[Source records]
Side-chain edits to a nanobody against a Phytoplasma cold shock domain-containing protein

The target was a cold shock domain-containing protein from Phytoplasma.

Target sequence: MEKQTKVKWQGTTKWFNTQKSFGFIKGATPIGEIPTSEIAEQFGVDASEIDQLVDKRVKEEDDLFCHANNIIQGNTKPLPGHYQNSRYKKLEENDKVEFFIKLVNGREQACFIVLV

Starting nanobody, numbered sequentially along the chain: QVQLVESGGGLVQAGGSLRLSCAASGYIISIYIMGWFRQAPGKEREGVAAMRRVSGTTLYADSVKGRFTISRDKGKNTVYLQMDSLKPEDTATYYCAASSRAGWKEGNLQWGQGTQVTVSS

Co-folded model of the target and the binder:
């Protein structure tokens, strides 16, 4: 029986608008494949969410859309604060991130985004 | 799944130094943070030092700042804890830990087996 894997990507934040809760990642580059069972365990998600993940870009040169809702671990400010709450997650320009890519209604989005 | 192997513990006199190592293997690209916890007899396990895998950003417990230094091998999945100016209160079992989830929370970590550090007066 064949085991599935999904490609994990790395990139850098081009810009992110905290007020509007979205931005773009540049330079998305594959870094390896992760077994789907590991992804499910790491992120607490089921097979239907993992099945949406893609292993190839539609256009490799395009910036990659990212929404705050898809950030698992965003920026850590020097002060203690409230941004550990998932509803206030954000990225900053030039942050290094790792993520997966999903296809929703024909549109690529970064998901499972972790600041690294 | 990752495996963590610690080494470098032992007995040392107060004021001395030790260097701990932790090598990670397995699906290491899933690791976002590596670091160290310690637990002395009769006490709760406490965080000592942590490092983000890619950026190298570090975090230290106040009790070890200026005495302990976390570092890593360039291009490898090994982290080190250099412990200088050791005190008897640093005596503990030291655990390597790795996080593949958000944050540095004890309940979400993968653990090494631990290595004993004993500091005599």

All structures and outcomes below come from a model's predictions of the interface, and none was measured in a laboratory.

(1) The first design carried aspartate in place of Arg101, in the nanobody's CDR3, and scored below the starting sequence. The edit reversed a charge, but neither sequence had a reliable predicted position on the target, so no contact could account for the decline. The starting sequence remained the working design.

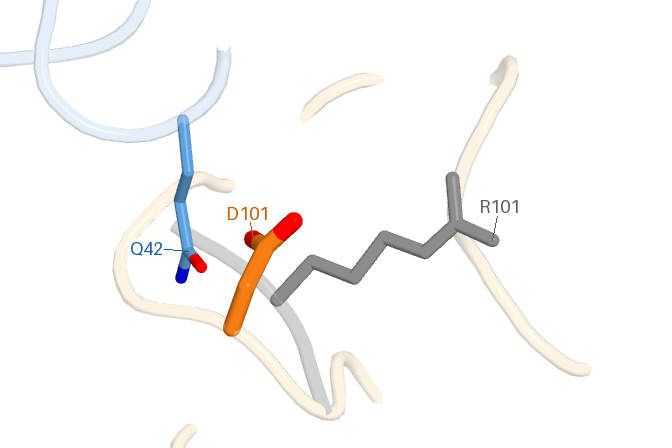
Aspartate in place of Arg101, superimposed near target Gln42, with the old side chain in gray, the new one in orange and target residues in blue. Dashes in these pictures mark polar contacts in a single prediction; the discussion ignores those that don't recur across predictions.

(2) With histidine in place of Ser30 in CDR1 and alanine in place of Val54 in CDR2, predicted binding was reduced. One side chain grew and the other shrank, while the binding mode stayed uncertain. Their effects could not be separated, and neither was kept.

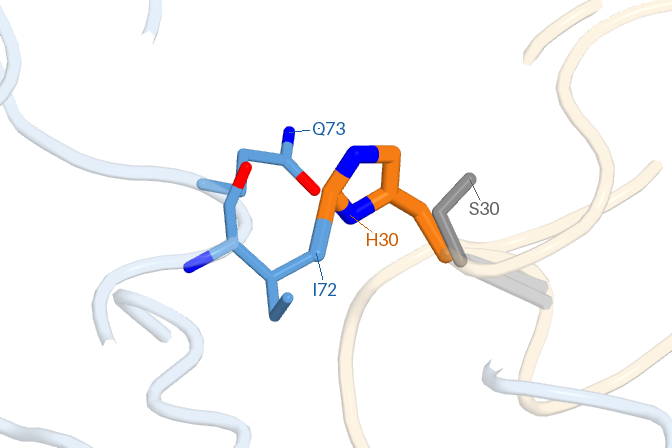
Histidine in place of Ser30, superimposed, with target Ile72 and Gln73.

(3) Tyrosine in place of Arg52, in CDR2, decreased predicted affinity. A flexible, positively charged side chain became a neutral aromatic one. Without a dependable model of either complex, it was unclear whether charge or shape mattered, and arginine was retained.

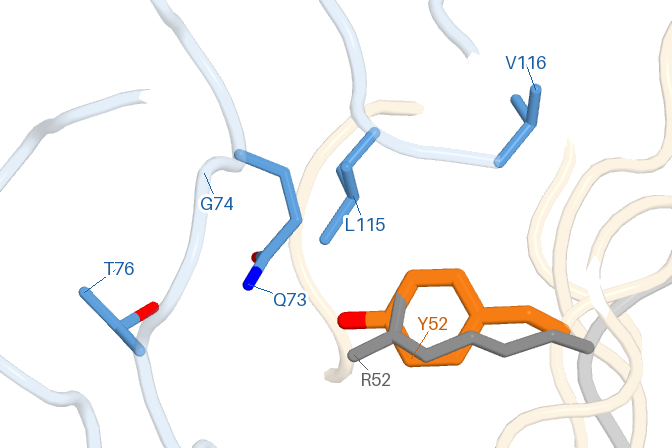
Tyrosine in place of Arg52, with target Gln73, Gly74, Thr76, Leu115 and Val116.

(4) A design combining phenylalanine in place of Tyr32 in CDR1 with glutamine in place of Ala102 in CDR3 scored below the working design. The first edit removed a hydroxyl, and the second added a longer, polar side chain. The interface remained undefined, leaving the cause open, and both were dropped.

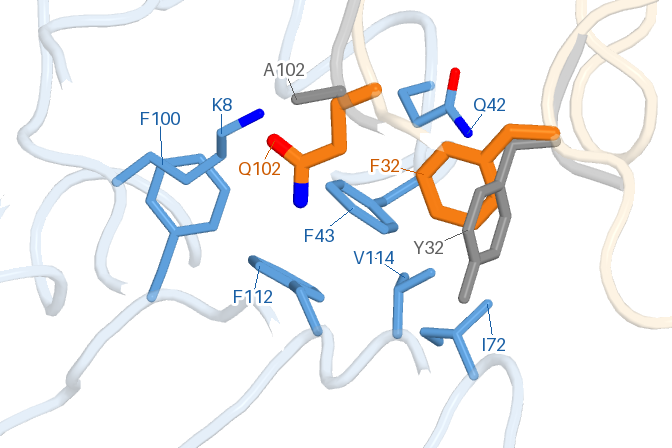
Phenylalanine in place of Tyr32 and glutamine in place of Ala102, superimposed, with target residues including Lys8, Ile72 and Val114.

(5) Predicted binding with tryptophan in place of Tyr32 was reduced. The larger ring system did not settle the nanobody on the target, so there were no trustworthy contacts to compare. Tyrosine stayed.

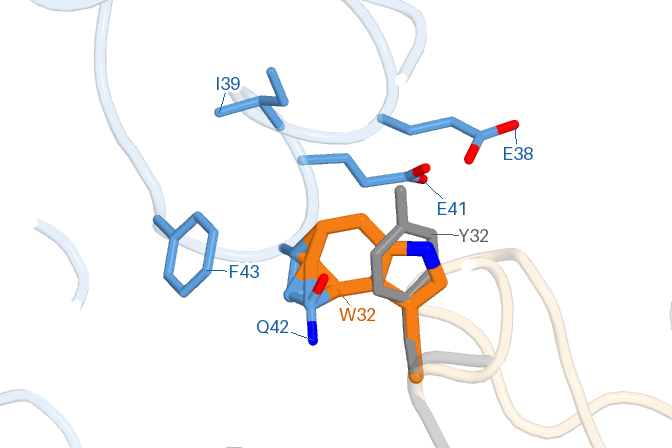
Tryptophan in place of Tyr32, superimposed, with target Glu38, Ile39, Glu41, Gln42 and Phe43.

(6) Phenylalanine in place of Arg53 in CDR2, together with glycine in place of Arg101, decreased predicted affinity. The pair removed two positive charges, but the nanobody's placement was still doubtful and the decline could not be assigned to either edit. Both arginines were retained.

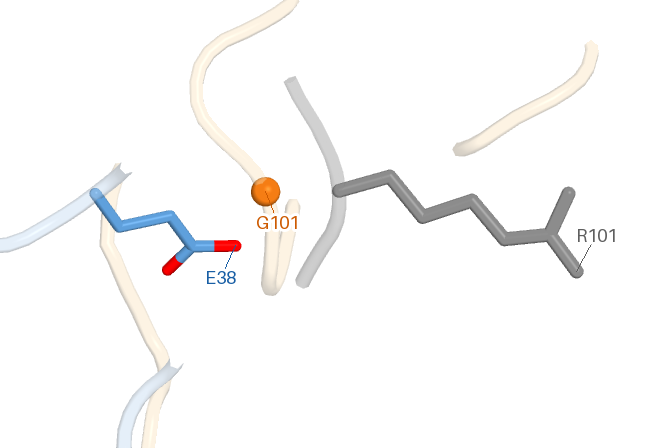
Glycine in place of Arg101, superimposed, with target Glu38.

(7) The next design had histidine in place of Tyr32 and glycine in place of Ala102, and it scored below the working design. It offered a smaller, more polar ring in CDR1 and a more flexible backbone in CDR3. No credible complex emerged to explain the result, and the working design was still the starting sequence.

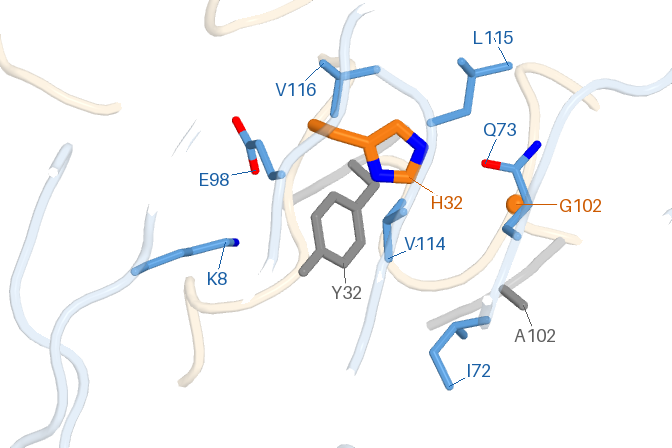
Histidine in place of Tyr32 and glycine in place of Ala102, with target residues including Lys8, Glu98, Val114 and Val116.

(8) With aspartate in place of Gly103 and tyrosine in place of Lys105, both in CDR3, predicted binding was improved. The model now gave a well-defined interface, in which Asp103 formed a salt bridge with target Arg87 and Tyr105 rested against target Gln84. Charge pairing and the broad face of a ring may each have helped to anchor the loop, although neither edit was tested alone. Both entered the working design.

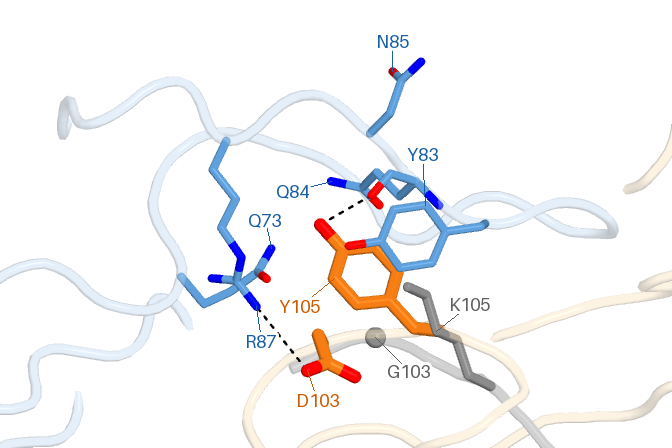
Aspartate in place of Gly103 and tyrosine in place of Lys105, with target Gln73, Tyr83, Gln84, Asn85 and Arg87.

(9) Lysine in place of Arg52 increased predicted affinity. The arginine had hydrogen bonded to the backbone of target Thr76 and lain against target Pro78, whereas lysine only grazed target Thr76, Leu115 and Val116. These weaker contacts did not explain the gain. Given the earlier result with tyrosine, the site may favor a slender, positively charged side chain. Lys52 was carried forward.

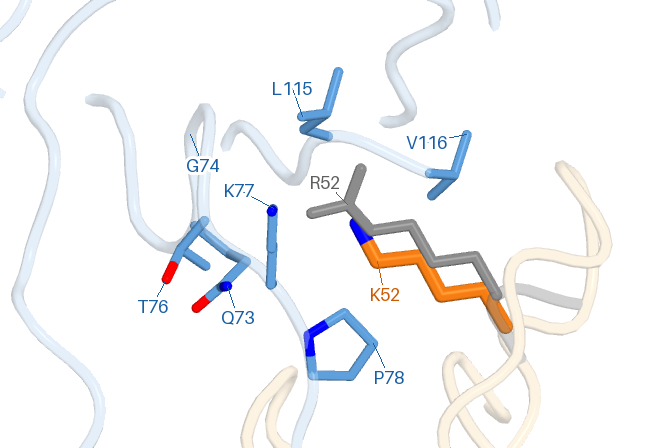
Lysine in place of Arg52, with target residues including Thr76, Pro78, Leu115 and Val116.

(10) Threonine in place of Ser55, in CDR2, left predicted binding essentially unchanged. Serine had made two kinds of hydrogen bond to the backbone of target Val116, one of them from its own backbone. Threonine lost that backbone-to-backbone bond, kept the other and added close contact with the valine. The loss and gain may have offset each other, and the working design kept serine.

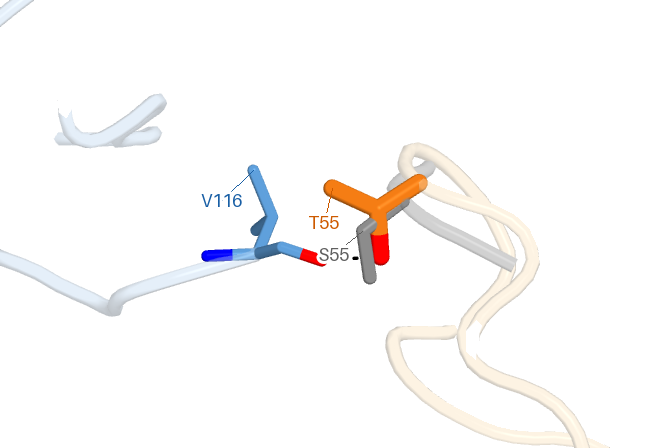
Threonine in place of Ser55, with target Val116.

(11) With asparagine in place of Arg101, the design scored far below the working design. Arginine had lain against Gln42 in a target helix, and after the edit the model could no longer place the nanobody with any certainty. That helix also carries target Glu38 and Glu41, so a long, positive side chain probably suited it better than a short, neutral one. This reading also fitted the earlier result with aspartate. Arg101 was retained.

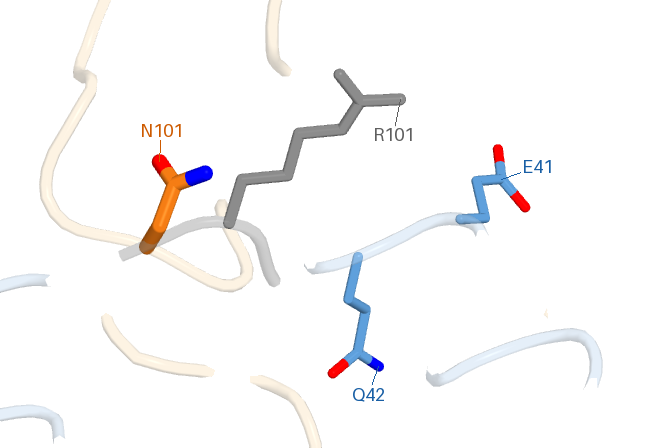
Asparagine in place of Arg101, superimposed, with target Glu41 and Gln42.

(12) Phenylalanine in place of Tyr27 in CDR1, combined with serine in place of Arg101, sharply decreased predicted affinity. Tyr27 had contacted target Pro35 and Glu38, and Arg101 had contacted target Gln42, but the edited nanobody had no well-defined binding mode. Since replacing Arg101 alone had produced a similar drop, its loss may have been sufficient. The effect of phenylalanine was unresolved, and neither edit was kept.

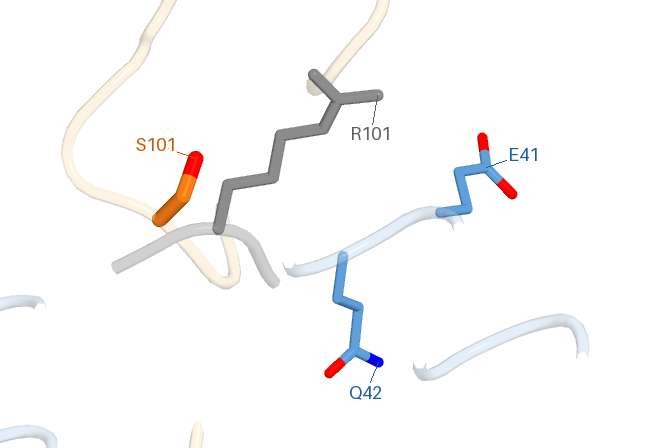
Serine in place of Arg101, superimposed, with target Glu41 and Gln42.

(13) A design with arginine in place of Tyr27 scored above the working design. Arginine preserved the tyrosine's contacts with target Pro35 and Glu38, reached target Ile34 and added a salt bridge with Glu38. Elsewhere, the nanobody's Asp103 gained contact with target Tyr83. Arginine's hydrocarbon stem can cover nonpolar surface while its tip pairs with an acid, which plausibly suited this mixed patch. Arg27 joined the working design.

▶ **Exercise brief**
Repeat each entry above exactly, passing over any images.

▶ **Answer to the problem**
Side-chain edits to a nanobody against a Phytoplasma cold shock domain-containing protein

The target was a cold shock domain-containing protein from Phytoplasma.

Target sequence: MEKQTKVKWQGTTKWFNTQKSFGFIKGATPIGEIPTSEIAEQFGVDASEIDQLVDKRVKEEDDLFCHANNIIQGNTKPLPGHYQNSRYKKLEENDKVEFFIKLVNGREQACFIVLV

Starting nanobody, numbered sequentially along the chain: QVQLVESGGGLVQAGGSLRLSCAASGYIISIYIMGWFRQAPGKEREGVAAMRRVSGTTLYADSVKGRFTISRDKGKNTVYLQMDSLKPEDTATYYCAASSRAGWKEGNLQWGQGTQVTVSS

Co-folded model of the target and the binder:
């Protein structure tokens, strides 16, 4: 029986608008494949969410859309604060991130985004 | 799944130094943070030092700042804890830990087996 894997990507934040809760990642580059069972365990998600993940870009040169809702671990400010709450997650320009890519209604989005 | 192997513990006199190592293997690209916890007899396990895998950003417990230094091998999945100016209160079992989830929370970590550090007066 064949085991599935999904490609994990790395990139850098081009810009992110905290007020509007979205931005773009540049330079998305594959870094390896992760077994789907590991992804499910790491992120607490089921097979239907993992099945949406893609292993190839539609256009490799395009910036990659990212929404705050898809950030698992965003920026850590020097002060203690409230941004550990998932509803206030954000990225900053030039942050290094790792993520997966999903296809929703024909549109690529970064998901499972972790600041690294 | 990752495996963590610690080494470098032992007995040392107060004021001395030790260097701990932790090598990670397995699906290491899933690791976002590596670091160290310690637990002395009769006490709760406490965080000592942590490092983000890619950026190298570090975090230290106040009790070890200026005495302990976390570092890593360039291009490898090994982290080190250099412990200088050791005190008897640093005596503990030291655990390597790795996080593949958000944050540095004890309940979400993968653990090494631990290595004993004993500091005599």

All structures and outcomes below come from a model's predictions of the interface, and none was measured in a laboratory.

(1) The first design carried aspartate in place of Arg101, in the nanobody's CDR3, and scored below the starting sequence. The edit reversed a charge, but neither sequence had a reliable predicted position on the target, so no contact could account for the decline. The starting sequence remained the working design.

Aspartate in place of Arg101, superimposed near target Gln42, with the old side chain in gray, the new one in orange and target residues in blue. Dashes in these pictures mark polar contacts in a single prediction; the discussion ignores those that don't recur across predictions.

(2) With histidine in place of Ser30 in CDR1 and alanine in place of Val54 in CDR2, predicted binding was reduced. One side chain grew and the other shrank, while the binding mode stayed uncertain. Their effects could not be separated, and neither was kept.

Histidine in place of Ser30, superimposed, with target Ile72 and Gln73.

(3) Tyrosine in place of Arg52, in CDR2, decreased predicted affinity. A flexible, positively charged side chain became a neutral aromatic one. Without a dependable model of either complex, it was unclear whether charge or shape mattered, and arginine was retained.

Tyrosine in place of Arg52, with target Gln73, Gly74, Thr76, Leu115 and Val116.

(4) A design combining phenylalanine in place of Tyr32 in CDR1 with glutamine in place of Ala102 in CDR3 scored below the working design. The first edit removed a hydroxyl, and the second added a longer, polar side chain. The interface remained undefined, leaving the cause open, and both were dropped.

Phenylalanine in place of Tyr32 and glutamine in place of Ala102, superimposed, with target residues including Lys8, Ile72 and Val114.

(5) Predicted binding with tryptophan in place of Tyr32 was reduced. The larger ring system did not settle the nanobody on the target, so there were no trustworthy contacts to compare. Tyrosine stayed.

Tryptophan in place of Tyr32, superimposed, with target Glu38, Ile39, Glu41, Gln42 and Phe43.

(6) Phenylalanine in place of Arg53 in CDR2, together with glycine in place of Arg101, decreased predicted affinity. The pair removed two positive charges, but the nanobody's placement was still doubtful and the decline could not be assigned to either edit. Both arginines were retained.

Glycine in place of Arg101, superimposed, with target Glu38.

(7) The next design had histidine in place of Tyr32 and glycine in place of Ala102, and it scored below the working design. It offered a smaller, more polar ring in CDR1 and a more flexible backbone in CDR3. No credible complex emerged to explain the result, and the working design was still the starting sequence.

Histidine in place of Tyr32 and glycine in place of Ala102, with target residues including Lys8, Glu98, Val114 and Val116.

(8) With aspartate in place of Gly103 and tyrosine in place of Lys105, both in CDR3, predicted binding was improved. The model now gave a well-defined interface, in which Asp103 formed a salt bridge with target Arg87 and Tyr105 rested against target Gln84. Charge pairing and the broad face of a ring may each have helped to anchor the loop, although neither edit was tested alone. Both entered the working design.

Aspartate in place of Gly103 and tyrosine in place of Lys105, with target Gln73, Tyr83, Gln84, Asn85 and Arg87.

(9) Lysine in place of Arg52 increased predicted affinity. The arginine had hydrogen bonded to the backbone of target Thr76 and lain against target Pro78, whereas lysine only grazed target Thr76, Leu115 and Val116. These weaker contacts did not explain the gain. Given the earlier result with tyrosine, the site may favor a slender, positively charged side chain. Lys52 was carried forward.

Lysine in place of Arg52, with target residues including Thr76, Pro78, Leu115 and Val116.

(10) Threonine in place of Ser55, in CDR2, left predicted binding essentially unchanged. Serine had made two kinds of hydrogen bond to the backbone of target Val116, one of them from its own backbone. Threonine lost that backbone-to-backbone bond, kept the other and added close contact with the valine. The loss and gain may have offset each other, and the working design kept serine.

Threonine in place of Ser55, with target Val116.

(11) With asparagine in place of Arg101, the design scored far below the working design. Arginine had lain against Gln42 in a target helix, and after the edit the model could no longer place the nanobody with any certainty. That helix also carries target Glu38 and Glu41, so a long, positive side chain probably suited it better than a short, neutral one. This reading also fitted the earlier result with aspartate. Arg101 was retained.

Asparagine in place of Arg101, superimposed, with target Glu41 and Gln42.

(12) Phenylalanine in place of Tyr27 in CDR1, combined with serine in place of Arg101, sharply decreased predicted affinity. Tyr27 had contacted target Pro35 and Glu38, and Arg101 had contacted target Gln42, but the edited nanobody had no well-defined binding mode. Since replacing Arg101 alone had produced a similar drop, its loss may have been sufficient. The effect of phenylalanine was unresolved, and neither edit was kept.

Serine in place of Arg101, superimposed, with target Glu41 and Gln42.

(13) A design with arginine in place of Tyr27 scored above the working design. Arginine preserved the tyrosine's contacts with target Pro35 and Glu38, reached target Ile34 and added a salt bridge with Glu38. Elsewhere, the nanobody's Asp103 gained contact with target Tyr83. Arginine's hydrocarbon stem can cover nonpolar surface while its tip pairs with an acid, which plausibly suited this mixed patch. Arg27 joined the working design.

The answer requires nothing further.